___ AVAILABLE RECORDS

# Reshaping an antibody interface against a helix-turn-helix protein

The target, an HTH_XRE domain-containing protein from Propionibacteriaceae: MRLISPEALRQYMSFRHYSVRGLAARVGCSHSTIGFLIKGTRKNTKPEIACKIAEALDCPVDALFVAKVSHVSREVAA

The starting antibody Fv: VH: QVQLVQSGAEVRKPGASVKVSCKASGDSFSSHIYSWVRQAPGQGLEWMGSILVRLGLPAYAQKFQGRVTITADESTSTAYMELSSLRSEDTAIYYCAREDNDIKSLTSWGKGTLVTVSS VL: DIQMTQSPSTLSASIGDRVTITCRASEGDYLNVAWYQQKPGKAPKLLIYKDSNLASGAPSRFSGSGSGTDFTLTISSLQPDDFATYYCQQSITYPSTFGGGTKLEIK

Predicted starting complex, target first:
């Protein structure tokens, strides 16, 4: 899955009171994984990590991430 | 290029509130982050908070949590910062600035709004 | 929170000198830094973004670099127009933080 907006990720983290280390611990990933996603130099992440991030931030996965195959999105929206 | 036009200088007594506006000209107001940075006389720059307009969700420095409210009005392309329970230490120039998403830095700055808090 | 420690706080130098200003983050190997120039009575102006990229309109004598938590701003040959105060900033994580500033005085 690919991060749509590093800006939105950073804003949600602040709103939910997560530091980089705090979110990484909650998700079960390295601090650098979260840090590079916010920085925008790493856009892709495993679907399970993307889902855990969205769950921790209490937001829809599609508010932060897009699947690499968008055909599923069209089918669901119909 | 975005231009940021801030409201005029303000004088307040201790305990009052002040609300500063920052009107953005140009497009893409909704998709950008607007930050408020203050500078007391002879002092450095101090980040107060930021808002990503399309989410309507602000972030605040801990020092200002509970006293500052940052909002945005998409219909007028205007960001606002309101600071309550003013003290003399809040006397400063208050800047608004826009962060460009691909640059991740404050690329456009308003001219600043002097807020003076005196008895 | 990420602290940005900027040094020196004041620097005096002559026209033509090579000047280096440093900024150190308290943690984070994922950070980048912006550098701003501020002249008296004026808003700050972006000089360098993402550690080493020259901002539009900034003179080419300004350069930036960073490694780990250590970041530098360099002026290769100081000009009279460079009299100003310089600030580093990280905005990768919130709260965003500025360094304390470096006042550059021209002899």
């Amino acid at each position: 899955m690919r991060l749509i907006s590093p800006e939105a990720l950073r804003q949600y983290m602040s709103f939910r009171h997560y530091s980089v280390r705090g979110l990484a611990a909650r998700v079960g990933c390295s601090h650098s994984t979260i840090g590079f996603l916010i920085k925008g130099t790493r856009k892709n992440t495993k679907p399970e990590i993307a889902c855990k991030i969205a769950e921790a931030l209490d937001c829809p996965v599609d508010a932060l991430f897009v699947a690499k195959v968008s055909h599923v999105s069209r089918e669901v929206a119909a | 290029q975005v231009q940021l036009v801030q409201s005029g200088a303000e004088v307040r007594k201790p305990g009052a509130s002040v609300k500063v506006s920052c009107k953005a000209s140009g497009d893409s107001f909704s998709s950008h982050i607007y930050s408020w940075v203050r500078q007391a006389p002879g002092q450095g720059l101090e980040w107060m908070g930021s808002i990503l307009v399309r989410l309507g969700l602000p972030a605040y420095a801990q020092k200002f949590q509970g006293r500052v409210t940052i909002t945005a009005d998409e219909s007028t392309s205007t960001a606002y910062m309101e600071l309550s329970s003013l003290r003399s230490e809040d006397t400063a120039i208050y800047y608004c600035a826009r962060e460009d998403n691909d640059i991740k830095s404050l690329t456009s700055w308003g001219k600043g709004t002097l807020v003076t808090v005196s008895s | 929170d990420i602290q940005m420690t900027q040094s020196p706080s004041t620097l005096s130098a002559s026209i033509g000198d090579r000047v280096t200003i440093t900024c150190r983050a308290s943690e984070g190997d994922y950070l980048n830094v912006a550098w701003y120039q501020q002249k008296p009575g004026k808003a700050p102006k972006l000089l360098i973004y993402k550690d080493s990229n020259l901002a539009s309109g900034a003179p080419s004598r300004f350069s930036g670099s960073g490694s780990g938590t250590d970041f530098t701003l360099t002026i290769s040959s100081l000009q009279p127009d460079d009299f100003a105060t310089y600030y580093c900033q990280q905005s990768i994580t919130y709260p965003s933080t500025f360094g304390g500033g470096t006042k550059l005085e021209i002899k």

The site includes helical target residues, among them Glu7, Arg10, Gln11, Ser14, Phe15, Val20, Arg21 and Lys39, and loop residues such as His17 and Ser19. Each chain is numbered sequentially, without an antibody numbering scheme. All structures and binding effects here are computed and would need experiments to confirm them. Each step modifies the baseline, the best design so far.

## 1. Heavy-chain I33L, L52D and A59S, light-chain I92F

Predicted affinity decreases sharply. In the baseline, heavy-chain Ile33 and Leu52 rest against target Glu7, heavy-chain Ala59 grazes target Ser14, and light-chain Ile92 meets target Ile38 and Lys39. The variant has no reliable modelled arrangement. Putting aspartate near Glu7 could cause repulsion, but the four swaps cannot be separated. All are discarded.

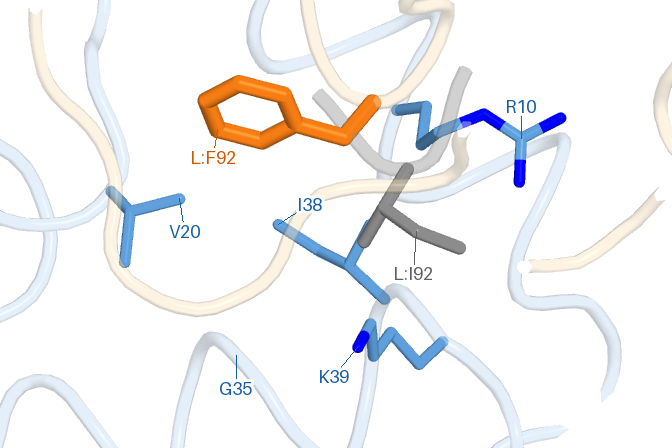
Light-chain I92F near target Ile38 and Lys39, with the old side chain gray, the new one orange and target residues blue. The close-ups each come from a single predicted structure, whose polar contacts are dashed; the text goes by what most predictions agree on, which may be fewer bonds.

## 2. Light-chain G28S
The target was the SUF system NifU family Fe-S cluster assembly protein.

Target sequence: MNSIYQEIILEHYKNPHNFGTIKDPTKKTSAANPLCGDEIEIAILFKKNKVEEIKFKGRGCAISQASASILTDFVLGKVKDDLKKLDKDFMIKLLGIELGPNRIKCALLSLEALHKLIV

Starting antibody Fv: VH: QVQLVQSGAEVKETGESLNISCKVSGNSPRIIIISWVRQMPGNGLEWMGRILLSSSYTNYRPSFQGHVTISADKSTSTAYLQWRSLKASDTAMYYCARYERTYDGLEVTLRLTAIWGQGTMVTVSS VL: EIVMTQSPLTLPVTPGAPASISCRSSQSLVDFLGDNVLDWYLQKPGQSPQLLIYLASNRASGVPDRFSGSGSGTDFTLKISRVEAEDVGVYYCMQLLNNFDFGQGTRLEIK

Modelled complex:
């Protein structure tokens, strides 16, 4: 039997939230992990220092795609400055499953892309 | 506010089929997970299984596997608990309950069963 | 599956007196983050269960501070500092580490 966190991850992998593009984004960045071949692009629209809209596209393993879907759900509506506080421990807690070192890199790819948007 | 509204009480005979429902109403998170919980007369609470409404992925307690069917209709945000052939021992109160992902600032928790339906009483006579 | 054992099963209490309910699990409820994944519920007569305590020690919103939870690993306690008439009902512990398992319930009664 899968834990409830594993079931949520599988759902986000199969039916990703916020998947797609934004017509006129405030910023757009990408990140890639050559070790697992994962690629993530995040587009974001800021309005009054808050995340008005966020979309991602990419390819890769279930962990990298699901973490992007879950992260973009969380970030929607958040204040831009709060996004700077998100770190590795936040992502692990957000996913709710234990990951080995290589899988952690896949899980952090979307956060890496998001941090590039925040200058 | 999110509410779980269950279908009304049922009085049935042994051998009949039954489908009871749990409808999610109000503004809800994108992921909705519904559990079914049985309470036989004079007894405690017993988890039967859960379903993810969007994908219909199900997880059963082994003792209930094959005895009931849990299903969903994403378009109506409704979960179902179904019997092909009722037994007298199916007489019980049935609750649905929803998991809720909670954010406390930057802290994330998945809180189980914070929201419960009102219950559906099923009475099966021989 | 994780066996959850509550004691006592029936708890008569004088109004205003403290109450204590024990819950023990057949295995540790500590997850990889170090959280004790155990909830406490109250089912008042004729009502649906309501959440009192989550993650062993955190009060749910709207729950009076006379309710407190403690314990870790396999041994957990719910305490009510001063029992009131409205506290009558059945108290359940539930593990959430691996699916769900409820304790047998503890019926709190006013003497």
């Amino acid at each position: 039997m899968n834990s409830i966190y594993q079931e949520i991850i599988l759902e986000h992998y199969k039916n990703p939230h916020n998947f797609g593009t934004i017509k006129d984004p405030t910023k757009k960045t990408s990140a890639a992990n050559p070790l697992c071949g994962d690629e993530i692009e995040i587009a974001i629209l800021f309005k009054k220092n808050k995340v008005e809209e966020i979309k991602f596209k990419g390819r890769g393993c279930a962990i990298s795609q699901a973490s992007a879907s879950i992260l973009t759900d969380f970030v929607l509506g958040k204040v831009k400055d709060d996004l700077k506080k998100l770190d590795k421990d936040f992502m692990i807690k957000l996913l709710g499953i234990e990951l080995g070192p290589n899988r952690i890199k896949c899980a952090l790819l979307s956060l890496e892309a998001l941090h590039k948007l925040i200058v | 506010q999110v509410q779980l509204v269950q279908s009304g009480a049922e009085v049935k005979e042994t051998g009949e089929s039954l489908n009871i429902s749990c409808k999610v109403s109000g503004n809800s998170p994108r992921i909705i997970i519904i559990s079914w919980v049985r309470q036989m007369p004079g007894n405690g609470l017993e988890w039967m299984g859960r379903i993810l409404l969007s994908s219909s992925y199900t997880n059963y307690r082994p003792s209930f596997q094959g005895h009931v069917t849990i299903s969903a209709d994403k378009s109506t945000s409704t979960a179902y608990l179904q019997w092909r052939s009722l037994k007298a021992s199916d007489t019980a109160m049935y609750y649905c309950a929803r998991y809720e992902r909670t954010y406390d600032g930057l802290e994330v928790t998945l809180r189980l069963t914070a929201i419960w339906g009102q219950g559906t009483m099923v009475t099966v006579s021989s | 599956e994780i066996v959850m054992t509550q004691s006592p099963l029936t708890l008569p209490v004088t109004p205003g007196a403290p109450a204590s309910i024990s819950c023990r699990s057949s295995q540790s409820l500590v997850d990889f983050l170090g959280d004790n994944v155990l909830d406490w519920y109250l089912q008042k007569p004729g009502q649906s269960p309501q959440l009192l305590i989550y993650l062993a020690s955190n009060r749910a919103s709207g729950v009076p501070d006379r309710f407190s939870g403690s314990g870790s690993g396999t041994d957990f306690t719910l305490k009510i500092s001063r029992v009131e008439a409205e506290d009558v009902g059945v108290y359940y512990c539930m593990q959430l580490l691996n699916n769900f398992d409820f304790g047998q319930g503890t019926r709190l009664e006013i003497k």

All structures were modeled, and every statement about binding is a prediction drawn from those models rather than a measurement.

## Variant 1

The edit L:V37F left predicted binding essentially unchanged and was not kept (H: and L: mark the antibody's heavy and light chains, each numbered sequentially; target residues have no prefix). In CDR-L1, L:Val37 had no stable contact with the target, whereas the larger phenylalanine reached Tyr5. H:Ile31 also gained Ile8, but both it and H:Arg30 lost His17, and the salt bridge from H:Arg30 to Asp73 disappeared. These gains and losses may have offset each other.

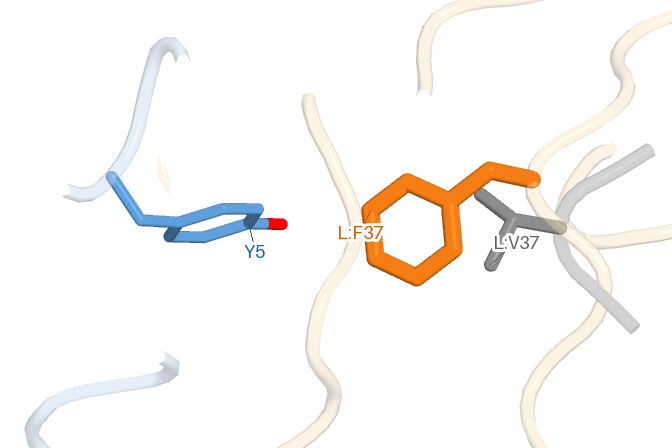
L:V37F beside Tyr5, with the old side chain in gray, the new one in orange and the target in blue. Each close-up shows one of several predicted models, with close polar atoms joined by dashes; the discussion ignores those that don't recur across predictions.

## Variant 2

______

Exact reproduction is required. Give the lines of the data from its first line through the line containing "The target, an", and no others.

• EXPECTED ANSWER
# Reshaping an antibody interface against a helix-turn-helix protein

The target, an HTH_XRE domain-containing protein from Propionibacteriaceae: MRLISPEALRQYMSFRHYSVRGLAARVGCSHSTIGFLIKGTRKNTKPEIACKIAEALDCPVDALFVAKVSHVSREVAA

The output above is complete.